Der Differenztastkopf ist eine Sonderform des aktiven Tastkopfes. Der Differenz- oder Differentialtastkopf misst die Differenz zweier Spannungspotentiale, ohne dabei die Oszilloskopmasse mit der zu untersuchenden Schaltung zu verbinden. Dadurch wird die Masseproblematik bei Oszilloskopen effektiv umgangen.

Aufbau Differenztastkopf

Die obige Abbildung zeigt das Prinzipschaltbild eines aktiven Differenztastkopfes. Das Schaltbild ist symbolisch zu verstehen, im Detail kann sich die Schaltung erheblich unterscheiden. Zentrales Element ist ein Operationsverstärker, der eine differentielle Spannung an den BNC-Pin des Oszilloskops weiterführt (rechts im Bild). Die Oszilloskop-Masse ist an der gekennzeichneten Stelle mit dem differentiellen Tastkopf verbunden. Ein einzelner Operationsverstärker führt bei einer hohen Verstärkung zu einer hohen Eingangsimpedanz, die Schaltung würde dadurch unnötig belastet. Dies vermeidet man, indem man dem Operationsverstärker zwei weitere vorschaltet. Die Eingangsimpedanz des Tastkopfes bleibt dadurch niedrig trotz guter Verstärkungsleistung. Der negative Anschluss an jedem Operationsverstärker stellt den Eingang zum differentiellen Abgreifen dar.

Darstellung Zusatzkontakte am BNC-Stecker.
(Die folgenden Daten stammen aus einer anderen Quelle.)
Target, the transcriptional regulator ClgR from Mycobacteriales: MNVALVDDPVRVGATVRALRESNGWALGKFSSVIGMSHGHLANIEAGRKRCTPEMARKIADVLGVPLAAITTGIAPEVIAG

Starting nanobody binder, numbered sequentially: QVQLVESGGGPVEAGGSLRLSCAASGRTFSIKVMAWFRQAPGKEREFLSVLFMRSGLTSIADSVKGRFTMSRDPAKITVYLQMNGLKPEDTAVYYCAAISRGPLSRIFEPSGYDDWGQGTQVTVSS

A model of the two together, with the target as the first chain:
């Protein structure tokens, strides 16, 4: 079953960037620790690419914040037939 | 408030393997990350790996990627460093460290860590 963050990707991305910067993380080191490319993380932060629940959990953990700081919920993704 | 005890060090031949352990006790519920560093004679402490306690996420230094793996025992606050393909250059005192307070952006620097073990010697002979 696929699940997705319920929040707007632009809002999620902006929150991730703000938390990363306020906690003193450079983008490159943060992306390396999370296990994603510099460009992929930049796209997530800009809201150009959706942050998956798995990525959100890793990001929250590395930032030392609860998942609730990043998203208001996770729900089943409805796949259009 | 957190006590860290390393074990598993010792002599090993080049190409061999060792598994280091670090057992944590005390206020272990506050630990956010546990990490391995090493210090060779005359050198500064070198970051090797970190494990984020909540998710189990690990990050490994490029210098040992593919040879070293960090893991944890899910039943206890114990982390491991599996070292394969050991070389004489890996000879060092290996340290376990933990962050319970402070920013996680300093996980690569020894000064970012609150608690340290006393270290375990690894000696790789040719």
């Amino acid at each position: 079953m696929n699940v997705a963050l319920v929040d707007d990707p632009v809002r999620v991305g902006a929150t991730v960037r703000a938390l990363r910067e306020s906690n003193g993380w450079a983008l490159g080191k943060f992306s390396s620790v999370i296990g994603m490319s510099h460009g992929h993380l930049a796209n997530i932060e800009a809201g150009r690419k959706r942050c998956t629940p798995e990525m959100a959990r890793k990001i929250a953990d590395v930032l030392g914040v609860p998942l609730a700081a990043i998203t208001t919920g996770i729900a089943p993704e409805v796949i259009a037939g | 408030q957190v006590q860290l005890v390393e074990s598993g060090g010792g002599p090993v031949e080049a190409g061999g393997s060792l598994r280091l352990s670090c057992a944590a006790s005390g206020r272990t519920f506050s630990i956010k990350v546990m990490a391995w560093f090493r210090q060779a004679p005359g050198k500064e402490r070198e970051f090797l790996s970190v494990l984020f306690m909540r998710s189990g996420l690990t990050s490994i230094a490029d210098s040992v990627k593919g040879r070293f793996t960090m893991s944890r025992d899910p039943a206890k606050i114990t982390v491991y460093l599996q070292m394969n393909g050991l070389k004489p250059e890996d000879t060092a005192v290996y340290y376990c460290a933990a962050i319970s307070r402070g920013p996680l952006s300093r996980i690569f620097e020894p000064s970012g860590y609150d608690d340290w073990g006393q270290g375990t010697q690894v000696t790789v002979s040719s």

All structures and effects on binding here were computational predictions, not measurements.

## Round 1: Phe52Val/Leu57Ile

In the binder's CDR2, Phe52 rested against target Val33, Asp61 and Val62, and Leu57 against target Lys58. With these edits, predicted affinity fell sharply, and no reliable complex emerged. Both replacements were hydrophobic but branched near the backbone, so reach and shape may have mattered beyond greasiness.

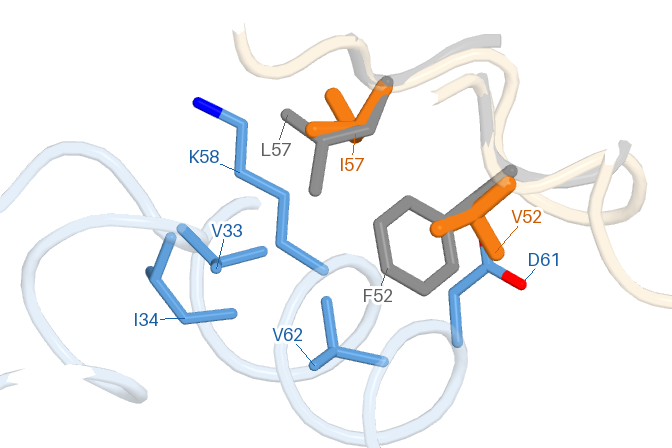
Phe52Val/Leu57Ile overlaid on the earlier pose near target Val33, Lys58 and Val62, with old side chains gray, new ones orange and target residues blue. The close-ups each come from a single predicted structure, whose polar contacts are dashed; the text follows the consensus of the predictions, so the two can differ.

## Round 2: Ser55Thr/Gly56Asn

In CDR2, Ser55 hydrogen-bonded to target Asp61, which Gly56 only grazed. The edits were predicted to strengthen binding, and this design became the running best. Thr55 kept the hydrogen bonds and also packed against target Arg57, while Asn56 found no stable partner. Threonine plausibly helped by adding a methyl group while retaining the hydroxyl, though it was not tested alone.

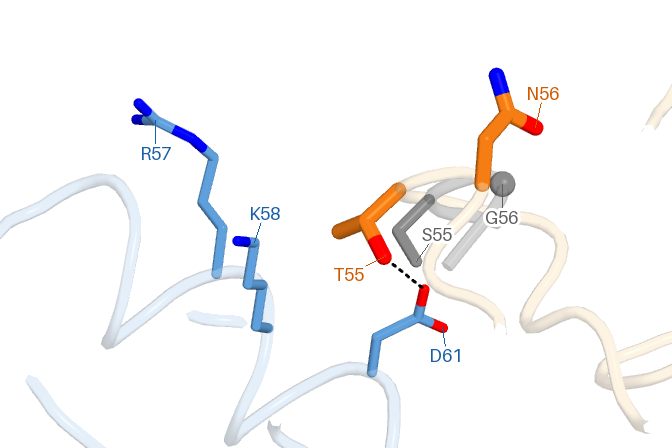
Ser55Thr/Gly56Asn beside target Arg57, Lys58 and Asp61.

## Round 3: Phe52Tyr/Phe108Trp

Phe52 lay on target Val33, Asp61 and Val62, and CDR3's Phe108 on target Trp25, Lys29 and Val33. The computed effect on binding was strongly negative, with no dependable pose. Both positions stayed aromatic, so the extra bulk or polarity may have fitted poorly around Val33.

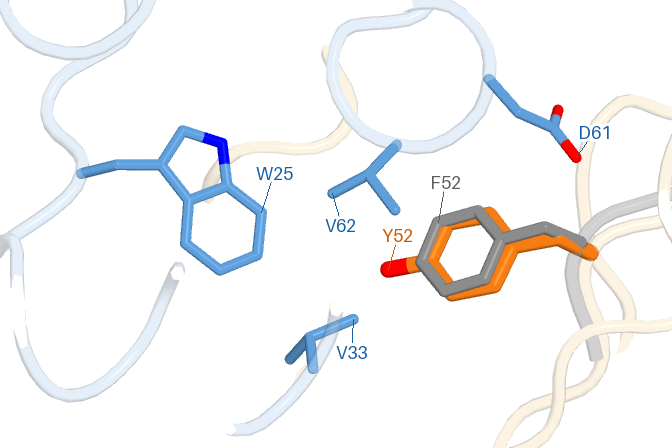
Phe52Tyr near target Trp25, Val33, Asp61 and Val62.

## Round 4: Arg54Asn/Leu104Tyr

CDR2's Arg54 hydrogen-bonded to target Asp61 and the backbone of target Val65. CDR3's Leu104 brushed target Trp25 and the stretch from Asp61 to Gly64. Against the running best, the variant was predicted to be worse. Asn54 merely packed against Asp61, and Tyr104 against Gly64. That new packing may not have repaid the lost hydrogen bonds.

BNC-Anschluss am Oszilloskop mit Zusatzkontakten.

Die Operationsverstärker müssen mit einer Betriebsspannung versorgt werden, sie sind also aktiv gespeist. Dies kann durch Batterien im Differenztastkopf geschehen oder durch Zusatzanschlüsse neben dem BNC-Stecker. Jeder Operationsverstärker hat nur einen bestimmten validen Spannungsbereich, in dem er arbeiten kann. Im Zweifelsfall kann die Eingangsspannung nicht die Batteriespannung übersteigen. Daher erklärt sich, dass aktive Tastkopfe einen geringeren Messbereich als die passiven Vertreter haben.

In der Praxis sind Differenztastköpfe noch komplexer aufgebaut, um Stabilitätsproblemen aus dem Weg zu gehen. Daniel Kramnik empfiehlt in seinem Blog (englischsprachig), statt zwei Operationsverstärkern je zwei Source-Follower (Drainschaltungen) mit Transistoren einzusetzen. Dadurch erreicht man eine niedrige Eingangsimpedanz und vermeidet Rückkopplungen der Operationsverstärker. Auf seiner Seite gibt er Tipps für den Selbstbau von aktiven Tastköpfen, einen Beispielschaltplan und Eagle-Files zum Nachbauen.

Im Signal-Path-Blog auf Youtube gibt es ein interessantes Video, in dem ein 25GHz Hochfrequenz-Tastkopf auseinander gebaut wird. Spezielle Halbleitertechnologien kommen zum Einsatz um solche Probes zu fertigen. Außerdem verfügt ein solcher Tastkopf über einen Prozessor und Digitalelektronik zur Speicherung von Kalibrierkurven.